*EXERCISE DESCRIPTION*
Your output should be the lines from the start of the data through the line containing "Co-folded model of", exactly and nothing more.

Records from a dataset
[Start of Attachment]

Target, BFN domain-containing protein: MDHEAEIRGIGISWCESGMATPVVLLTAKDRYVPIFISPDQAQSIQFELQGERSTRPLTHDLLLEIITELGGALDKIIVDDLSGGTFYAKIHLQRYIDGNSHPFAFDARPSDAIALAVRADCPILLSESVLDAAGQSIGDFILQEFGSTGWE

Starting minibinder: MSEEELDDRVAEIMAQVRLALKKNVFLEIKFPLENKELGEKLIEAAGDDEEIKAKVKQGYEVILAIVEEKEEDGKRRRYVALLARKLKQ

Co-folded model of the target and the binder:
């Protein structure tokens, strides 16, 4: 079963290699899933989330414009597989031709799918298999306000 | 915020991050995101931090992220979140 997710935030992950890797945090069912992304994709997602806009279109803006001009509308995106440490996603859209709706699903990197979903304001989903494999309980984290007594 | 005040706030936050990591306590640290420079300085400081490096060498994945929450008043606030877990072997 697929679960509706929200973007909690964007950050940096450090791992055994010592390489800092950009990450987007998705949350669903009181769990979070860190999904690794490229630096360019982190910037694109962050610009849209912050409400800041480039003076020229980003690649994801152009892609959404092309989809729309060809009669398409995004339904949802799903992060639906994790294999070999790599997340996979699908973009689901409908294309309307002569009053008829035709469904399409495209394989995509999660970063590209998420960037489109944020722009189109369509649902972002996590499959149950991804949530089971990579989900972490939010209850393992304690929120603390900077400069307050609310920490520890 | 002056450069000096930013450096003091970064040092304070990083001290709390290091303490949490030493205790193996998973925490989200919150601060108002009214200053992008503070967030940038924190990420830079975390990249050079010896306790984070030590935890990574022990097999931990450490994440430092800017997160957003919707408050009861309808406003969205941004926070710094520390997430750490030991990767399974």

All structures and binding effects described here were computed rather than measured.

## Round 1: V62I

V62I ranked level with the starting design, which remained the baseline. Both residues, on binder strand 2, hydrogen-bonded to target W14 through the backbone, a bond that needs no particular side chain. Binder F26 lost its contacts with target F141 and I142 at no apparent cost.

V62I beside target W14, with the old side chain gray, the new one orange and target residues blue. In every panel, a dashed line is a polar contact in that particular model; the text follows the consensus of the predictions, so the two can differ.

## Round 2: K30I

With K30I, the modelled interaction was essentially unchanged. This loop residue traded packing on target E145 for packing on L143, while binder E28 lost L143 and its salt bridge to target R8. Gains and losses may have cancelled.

[End of Attachment]

*EXPECTED ANSWER*
Target, BFN domain-containing protein: MDHEAEIRGIGISWCESGMATPVVLLTAKDRYVPIFISPDQAQSIQFELQGERSTRPLTHDLLLEIITELGGALDKIIVDDLSGGTFYAKIHLQRYIDGNSHPFAFDARPSDAIALAVRADCPILLSESVLDAAGQSIGDFILQEFGSTGWE

Starting minibinder: MSEEELDDRVAEIMAQVRLALKKNVFLEIKFPLENKELGEKLIEAAGDDEEIKAKVKQGYEVILAIVEEKEEDGKRRRYVALLARKLKQ

Co-folded model of the target and the binder:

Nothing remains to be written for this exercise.